We recombined PmrCAB system to detect the spike protein of coronaviruses. The original PmrB ’s Fe (III) sensitive domains were replaced by the core binding domain of virus’ receptor, so that this two-component system can be sensitive to different virus’ spike protein.
See the Design page for the specific mechanism.
The three types of plasmids were constructed as follows(Fig. 1), and the corresponding part name isBBa_K3611002 , BBa_K3896007, BBa_K3896008.
Fig. 1 A: The plasmid was constructed to detect SARS-CoV-2’s spike protein(BBa_K3611002). B: The plasmid was constructed to detect MERS-CoV’s spike protein(BBa_K3896007). C: The plasmid was constructed to detect HCoV-229E’s spike protein(BBa_K3896008).
We have proved the effectiveness of the gene circuit(Fig. 1) through experiments. The engineered bacteria were induced by IPTG and then added spike protein to stimulate the engineered bacteria to express the reporter gene EGFP. As shown in the Fig. 2, the engineered bacteria induced by IPTG and stimulated by spike protein emitted distinct fluorescent signals.
Fig. 2 Fluorescence intensity of EGFP. Values represent the mean ± SEM. **p <0.01 versus control and ***p <0.001 versus control. Ctrl: Detection bacteria. IPTG: Detection bacteria + IPTG. IPTG+S Pr: Detection bacteria + IPTG + S protein.
This detection system can be more widely used in other virus detection besides SARS-CoV-2, MERS-CoV and HCoV-229E.

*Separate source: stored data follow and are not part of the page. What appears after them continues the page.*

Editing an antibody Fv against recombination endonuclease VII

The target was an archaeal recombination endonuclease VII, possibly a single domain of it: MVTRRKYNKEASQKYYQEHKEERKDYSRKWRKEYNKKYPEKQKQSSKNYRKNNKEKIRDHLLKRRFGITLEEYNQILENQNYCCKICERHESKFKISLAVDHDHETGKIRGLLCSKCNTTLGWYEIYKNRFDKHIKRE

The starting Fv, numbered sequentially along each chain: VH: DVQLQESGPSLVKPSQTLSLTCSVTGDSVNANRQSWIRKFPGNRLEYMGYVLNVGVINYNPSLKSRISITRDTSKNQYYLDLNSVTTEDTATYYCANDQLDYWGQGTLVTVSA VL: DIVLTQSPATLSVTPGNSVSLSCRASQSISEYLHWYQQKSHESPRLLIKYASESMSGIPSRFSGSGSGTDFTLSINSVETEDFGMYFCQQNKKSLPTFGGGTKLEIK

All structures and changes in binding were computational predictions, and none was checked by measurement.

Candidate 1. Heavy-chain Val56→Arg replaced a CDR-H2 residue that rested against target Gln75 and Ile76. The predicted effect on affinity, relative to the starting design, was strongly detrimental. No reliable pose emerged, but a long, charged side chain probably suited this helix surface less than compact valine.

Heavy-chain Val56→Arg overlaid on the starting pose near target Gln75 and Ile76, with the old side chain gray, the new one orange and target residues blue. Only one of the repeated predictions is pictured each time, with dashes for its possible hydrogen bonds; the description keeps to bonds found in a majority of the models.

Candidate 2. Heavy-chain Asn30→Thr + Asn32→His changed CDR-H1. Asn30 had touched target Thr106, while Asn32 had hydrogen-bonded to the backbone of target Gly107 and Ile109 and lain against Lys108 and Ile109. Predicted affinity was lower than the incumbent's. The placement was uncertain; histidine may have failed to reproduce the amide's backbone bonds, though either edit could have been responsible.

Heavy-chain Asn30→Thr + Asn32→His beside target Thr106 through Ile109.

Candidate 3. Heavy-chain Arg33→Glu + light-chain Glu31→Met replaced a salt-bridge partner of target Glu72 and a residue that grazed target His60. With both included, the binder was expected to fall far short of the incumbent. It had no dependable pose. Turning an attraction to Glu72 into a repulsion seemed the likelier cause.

In order to improve the sensitivity of detection, we have improved the above parts by adding the quorum sensing system.
The system can enable the engineered bacteria stimulated by virus to transmit the detected signal to the engineered bacteria without virus protein through the signal molecule AHL secreted by LuxI, and finally the population expresses the reporter gene EGFP, making the detection result significant and avoiding false negative phenomenon.
See the Design page for the specific mechanism.

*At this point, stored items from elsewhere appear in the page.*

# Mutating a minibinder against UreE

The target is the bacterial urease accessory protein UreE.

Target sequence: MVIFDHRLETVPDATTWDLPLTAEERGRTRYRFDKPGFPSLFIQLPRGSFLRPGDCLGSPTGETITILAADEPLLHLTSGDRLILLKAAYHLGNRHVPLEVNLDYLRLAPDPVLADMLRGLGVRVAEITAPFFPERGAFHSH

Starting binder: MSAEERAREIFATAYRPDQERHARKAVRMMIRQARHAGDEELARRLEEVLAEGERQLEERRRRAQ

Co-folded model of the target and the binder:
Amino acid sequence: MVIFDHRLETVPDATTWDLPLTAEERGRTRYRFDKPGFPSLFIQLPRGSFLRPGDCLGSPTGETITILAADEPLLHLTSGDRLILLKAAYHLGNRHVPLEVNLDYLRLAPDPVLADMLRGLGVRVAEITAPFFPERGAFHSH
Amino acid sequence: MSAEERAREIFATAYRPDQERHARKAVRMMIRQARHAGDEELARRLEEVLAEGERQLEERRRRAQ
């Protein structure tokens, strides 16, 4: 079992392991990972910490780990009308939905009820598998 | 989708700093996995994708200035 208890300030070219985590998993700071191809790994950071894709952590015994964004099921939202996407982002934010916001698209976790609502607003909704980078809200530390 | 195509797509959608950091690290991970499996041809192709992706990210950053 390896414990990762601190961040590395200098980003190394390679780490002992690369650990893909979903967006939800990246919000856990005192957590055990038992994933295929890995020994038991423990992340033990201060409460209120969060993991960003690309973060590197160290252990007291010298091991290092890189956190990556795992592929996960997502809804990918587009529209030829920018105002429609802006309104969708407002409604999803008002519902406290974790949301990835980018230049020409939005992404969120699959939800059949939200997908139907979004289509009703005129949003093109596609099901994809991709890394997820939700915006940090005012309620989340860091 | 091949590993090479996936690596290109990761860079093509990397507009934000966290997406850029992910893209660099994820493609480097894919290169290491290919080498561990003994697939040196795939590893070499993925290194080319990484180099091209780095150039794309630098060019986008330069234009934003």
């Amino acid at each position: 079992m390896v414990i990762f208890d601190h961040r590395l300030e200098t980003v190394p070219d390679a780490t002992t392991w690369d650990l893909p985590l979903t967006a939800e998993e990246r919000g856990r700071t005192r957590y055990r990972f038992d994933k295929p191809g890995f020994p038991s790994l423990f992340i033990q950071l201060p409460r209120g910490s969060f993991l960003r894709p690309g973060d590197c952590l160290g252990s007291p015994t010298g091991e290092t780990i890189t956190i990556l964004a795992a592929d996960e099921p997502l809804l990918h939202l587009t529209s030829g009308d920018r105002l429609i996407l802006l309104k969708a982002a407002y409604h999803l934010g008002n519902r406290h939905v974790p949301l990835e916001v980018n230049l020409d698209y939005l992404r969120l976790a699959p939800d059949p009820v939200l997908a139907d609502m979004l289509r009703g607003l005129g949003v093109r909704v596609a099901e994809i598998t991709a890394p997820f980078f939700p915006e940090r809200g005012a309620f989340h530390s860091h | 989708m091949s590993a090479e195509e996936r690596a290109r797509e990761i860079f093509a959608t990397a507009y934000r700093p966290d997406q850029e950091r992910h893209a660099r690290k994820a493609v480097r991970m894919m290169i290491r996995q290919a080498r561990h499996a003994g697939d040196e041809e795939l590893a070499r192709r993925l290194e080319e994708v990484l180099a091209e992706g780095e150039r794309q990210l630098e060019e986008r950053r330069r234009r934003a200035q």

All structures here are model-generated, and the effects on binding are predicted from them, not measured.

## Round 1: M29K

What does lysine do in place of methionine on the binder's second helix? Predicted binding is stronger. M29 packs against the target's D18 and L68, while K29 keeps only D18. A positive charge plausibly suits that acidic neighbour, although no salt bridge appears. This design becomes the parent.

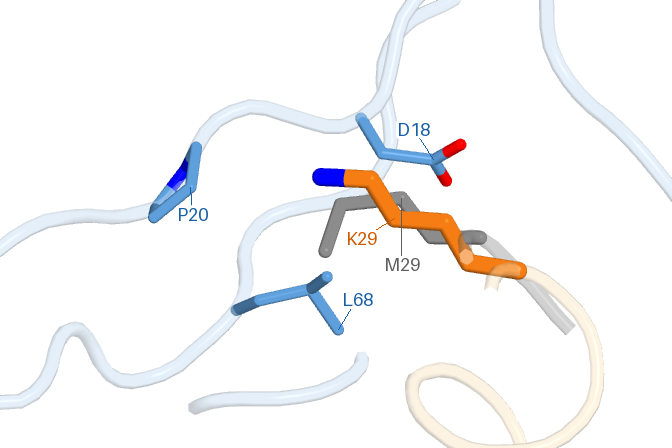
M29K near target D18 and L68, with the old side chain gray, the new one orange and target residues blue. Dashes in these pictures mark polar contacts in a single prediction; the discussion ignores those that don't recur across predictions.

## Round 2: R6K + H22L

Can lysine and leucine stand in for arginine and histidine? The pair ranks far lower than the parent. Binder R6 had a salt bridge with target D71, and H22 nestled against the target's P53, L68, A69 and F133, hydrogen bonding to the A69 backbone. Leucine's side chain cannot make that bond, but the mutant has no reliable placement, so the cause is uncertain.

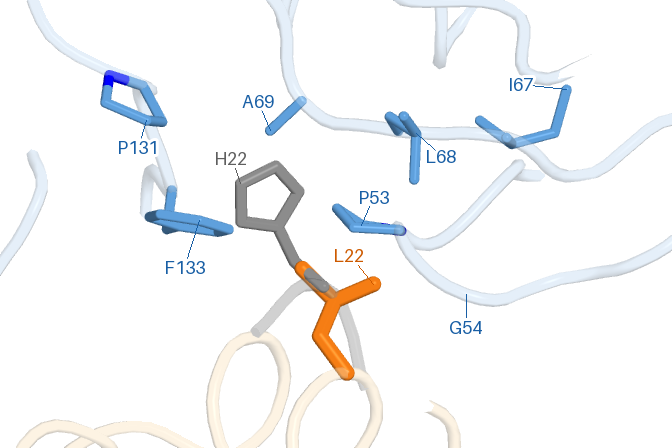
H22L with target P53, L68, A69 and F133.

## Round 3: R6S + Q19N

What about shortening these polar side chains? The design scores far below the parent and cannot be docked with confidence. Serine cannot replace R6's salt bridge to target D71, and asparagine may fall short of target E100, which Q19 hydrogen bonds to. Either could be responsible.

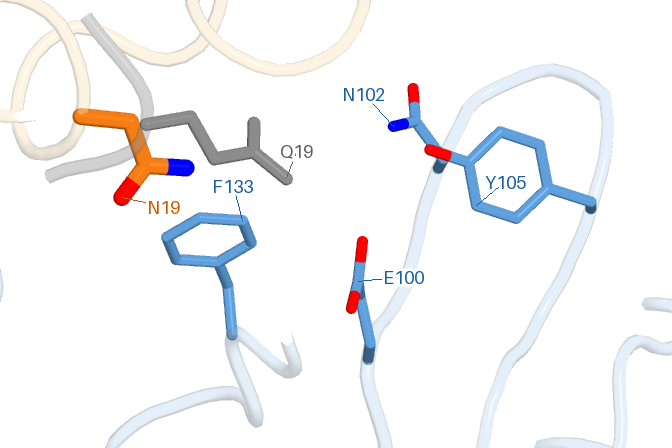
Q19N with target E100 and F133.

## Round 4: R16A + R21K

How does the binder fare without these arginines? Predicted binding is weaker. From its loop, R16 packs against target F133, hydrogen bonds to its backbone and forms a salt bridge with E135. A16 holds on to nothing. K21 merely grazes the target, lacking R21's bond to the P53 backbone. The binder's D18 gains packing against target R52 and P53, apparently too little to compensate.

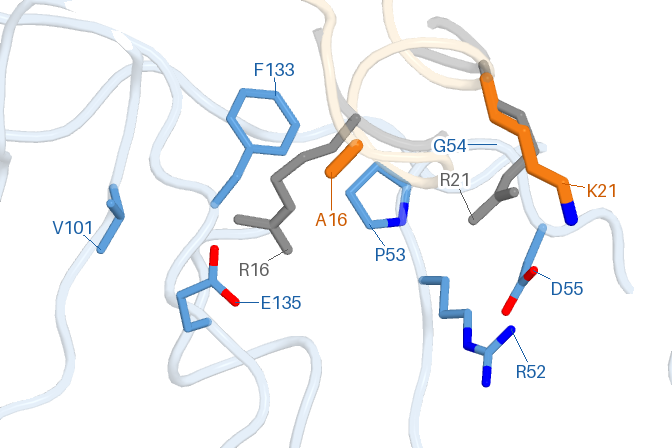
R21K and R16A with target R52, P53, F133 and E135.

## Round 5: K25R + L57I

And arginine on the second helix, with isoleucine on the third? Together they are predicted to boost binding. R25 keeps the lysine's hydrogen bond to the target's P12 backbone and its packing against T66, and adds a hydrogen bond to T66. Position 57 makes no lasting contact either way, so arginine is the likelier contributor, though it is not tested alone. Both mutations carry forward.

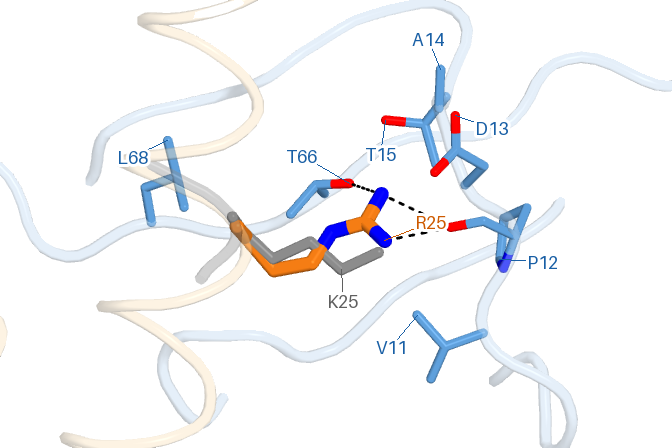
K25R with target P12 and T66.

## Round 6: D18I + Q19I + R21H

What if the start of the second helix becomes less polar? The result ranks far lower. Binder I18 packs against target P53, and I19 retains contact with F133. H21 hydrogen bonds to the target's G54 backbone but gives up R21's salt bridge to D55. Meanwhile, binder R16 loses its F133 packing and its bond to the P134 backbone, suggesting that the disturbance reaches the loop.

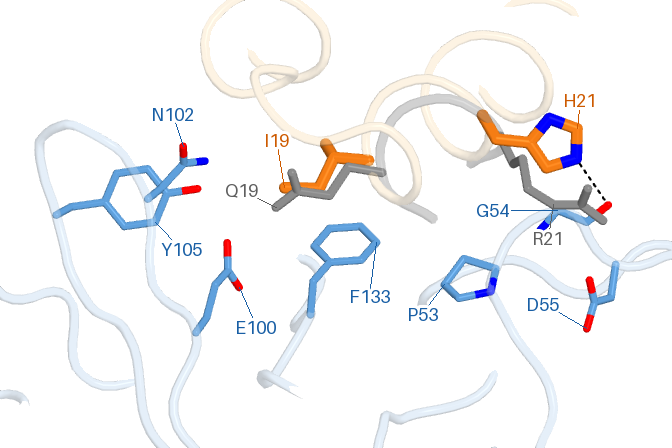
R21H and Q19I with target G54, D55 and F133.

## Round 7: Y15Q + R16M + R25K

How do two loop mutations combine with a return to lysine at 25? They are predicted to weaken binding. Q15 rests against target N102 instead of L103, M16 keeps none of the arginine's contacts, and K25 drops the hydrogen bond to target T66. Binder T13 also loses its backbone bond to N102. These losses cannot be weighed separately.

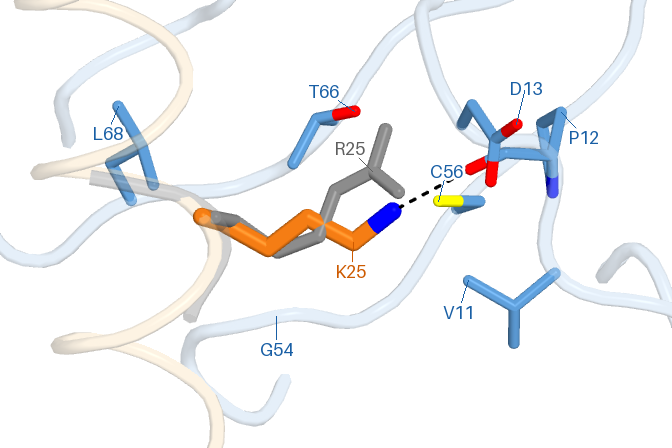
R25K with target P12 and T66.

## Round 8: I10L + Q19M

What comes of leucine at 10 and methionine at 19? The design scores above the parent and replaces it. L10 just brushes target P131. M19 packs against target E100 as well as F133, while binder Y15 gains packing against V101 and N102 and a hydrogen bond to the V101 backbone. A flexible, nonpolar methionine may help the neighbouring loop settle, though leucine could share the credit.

The gene circuit was designed as follows (Fig.3), and the improved part is BBa_K3896016.
Fig. 3 The two plasmids were constructed with pETDuet-1 and pACYCDuet-1 as the vectors, and were co-transformed to E.coli BL21(DE3) to verify the QS system.

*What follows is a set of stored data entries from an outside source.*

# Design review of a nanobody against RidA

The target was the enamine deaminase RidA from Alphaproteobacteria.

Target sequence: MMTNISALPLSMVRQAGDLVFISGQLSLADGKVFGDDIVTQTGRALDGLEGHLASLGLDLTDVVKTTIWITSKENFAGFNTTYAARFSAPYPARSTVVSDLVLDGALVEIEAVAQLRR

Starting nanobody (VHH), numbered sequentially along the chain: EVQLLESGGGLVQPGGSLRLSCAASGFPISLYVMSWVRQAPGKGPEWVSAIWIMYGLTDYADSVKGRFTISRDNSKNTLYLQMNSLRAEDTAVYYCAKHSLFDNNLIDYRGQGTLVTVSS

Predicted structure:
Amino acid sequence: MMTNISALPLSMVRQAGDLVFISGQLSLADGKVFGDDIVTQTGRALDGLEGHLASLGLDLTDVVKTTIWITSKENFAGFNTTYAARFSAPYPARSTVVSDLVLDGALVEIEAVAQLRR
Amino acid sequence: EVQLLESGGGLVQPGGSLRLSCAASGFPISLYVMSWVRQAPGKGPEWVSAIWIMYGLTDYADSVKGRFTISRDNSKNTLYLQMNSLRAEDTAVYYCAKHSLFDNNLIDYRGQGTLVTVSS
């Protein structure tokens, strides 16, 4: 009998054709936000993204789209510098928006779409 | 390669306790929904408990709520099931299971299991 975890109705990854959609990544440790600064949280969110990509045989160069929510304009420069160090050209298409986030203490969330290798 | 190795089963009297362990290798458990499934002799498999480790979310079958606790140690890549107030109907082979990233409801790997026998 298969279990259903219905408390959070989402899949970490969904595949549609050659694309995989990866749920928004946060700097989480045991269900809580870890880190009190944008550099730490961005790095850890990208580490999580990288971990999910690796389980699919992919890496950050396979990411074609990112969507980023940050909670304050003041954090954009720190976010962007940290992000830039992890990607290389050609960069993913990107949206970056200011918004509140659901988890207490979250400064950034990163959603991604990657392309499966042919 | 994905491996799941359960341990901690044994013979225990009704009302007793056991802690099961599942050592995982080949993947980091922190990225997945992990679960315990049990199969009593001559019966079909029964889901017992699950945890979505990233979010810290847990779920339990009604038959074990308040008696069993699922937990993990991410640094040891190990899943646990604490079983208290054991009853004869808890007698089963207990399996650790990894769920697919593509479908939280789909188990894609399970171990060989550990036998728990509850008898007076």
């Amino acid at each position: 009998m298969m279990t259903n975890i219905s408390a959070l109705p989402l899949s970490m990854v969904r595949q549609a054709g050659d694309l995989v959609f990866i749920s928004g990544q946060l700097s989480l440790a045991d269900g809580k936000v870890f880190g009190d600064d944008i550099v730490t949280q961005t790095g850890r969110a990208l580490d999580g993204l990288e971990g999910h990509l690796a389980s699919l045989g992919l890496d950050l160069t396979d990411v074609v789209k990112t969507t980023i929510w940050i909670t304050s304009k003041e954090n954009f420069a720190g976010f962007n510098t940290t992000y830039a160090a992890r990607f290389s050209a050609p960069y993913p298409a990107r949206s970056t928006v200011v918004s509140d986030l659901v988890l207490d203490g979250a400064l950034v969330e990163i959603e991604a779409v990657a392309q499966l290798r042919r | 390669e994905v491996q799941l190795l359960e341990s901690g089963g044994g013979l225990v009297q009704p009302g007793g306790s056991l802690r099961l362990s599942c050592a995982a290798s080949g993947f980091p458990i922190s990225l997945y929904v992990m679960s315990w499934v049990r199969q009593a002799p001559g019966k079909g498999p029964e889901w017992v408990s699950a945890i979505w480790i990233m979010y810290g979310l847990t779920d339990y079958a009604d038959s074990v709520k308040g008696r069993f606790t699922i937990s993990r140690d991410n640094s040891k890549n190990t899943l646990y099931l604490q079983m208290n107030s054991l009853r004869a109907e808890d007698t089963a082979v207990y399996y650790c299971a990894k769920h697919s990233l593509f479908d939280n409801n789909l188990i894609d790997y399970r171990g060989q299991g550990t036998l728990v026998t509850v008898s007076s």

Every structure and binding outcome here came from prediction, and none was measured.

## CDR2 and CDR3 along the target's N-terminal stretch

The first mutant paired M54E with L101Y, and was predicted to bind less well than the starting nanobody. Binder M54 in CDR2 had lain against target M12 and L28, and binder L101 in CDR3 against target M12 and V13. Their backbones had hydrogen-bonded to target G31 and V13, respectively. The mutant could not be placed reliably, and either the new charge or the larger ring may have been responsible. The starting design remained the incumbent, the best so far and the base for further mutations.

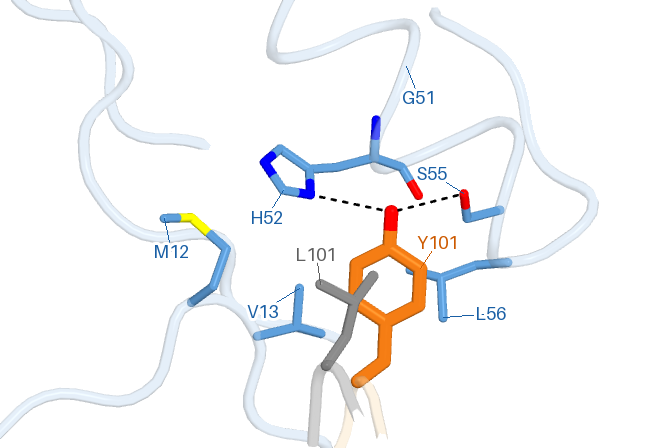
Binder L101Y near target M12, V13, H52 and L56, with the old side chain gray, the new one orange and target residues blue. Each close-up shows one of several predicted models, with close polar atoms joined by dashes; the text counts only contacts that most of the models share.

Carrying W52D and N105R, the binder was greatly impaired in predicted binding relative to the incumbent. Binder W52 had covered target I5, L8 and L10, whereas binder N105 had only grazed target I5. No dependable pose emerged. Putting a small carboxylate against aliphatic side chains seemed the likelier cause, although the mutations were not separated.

To verify whether the quorum sensing system is effective, the following experiments were conducted.Fig. 4 The fluorescence intensity of engineered bacteria without quorum sensing system and with quorum sensing.
With the addition of quorum sensing system, the detection sensitivity is improved, and the experimental results are more remarkable. It confirms that quorum sensing system can solve the false negative phenomenon caused by low virus concentration in the environment to a certain extent.
Learning that AHL can enter other cells after reaching a certain threshold, then combining with endogenous LuxR to form the co-complex, activating the corresponding promoter and expressing the reporter gene. We explored this threshold through experiments.
We used the following gene circuit(Fig. 5) and simulated the AHL secreted by bacteria through adding a series of concentration gradients AHL. The fluorescence intensity was then measured. As shown in Fig. 6, the fluorescence intensity in engineered bacteria with QS was enhanced at a AHL-dose dependent manner and step into plateau period when AHL reached 9 μmol/L.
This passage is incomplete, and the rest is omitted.